_Aim of the exercise_.
In the records below, begin at the line that has "The target was" and stop after the line that has "The two are"; quote those lines verbatim and nothing more.
═══ Provided records
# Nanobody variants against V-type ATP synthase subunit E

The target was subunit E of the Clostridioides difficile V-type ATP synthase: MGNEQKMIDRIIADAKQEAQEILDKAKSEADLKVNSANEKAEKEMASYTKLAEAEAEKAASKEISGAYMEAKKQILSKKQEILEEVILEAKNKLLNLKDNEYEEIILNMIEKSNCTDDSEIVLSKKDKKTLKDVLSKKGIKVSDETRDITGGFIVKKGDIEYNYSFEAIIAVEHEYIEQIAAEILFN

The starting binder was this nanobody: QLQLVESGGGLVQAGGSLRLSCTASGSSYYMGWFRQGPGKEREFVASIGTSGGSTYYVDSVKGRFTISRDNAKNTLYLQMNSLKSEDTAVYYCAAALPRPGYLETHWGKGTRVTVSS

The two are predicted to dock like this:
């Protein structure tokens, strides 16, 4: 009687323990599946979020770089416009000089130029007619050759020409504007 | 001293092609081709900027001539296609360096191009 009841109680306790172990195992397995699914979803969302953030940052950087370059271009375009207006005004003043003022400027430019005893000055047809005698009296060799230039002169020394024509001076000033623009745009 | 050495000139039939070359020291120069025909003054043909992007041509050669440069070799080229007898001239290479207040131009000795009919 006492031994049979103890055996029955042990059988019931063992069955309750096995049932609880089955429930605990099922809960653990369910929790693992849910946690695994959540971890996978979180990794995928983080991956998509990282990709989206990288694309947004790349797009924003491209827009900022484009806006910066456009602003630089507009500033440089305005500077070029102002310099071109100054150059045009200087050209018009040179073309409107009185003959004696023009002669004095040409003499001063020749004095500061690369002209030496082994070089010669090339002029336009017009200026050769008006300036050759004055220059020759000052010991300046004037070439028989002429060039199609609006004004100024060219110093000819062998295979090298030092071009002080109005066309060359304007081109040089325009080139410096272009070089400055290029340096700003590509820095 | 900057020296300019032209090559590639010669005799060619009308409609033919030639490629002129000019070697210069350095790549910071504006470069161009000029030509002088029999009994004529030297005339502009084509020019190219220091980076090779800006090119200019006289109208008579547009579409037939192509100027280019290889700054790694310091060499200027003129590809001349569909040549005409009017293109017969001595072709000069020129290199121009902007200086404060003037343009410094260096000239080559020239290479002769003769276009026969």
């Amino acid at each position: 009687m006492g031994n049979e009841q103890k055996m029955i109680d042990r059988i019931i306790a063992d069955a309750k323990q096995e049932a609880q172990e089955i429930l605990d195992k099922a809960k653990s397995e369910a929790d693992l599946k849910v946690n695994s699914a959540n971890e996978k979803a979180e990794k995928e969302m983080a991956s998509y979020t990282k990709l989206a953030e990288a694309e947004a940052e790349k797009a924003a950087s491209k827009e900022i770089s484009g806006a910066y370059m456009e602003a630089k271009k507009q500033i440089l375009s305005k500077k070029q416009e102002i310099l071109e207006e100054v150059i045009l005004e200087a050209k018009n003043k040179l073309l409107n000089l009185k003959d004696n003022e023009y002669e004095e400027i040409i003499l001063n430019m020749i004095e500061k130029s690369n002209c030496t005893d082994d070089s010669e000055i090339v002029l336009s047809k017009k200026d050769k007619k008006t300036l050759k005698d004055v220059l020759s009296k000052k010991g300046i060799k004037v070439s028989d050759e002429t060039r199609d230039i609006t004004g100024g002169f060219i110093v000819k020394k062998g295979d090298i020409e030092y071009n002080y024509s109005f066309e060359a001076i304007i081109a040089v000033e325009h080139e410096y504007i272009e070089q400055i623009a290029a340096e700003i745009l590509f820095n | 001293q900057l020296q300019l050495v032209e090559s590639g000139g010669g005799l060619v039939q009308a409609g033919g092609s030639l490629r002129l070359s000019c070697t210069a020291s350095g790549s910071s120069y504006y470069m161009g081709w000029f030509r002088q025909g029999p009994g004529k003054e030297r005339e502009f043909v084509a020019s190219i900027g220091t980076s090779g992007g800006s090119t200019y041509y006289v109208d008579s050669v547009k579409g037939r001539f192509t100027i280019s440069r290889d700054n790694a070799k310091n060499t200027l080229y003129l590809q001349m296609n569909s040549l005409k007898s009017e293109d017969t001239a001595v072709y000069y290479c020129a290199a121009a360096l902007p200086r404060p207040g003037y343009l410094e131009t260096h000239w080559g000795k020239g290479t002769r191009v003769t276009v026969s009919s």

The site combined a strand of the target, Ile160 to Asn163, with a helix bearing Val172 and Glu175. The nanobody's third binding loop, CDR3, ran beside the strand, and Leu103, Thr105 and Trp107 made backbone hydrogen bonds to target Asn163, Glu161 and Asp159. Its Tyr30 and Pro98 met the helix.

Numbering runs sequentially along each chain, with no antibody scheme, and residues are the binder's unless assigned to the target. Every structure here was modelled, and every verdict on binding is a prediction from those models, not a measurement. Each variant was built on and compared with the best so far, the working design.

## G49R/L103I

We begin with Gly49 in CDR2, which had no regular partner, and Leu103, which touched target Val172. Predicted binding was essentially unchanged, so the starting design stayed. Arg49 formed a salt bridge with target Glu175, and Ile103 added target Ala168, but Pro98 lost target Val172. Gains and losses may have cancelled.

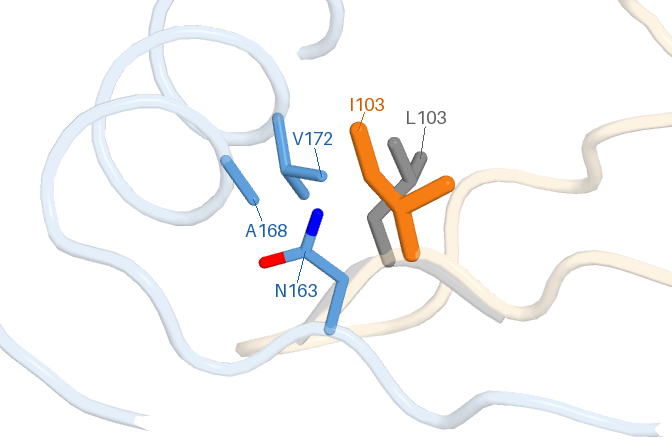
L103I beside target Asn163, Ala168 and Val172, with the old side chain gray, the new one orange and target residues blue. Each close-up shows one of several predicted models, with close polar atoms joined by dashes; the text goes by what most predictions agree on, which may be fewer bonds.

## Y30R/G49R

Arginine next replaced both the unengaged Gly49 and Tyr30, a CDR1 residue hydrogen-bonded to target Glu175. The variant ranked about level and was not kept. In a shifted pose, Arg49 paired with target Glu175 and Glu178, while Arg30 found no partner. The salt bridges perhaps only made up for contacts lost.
══════
_Your solution_.
The target was subunit E of the Clostridioides difficile V-type ATP synthase: MGNEQKMIDRIIADAKQEAQEILDKAKSEADLKVNSANEKAEKEMASYTKLAEAEAEKAASKEISGAYMEAKKQILSKKQEILEEVILEAKNKLLNLKDNEYEEIILNMIEKSNCTDDSEIVLSKKDKKTLKDVLSKKGIKVSDETRDITGGFIVKKGDIEYNYSFEAIIAVEHEYIEQIAAEILFN

The starting binder was this nanobody: QLQLVESGGGLVQAGGSLRLSCTASGSSYYMGWFRQGPGKEREFVASIGTSGGSTYYVDSVKGRFTISRDNAKNTLYLQMNSLKSEDTAVYYCAAALPRPGYLETHWGKGTRVTVSS

The two are predicted to dock like this:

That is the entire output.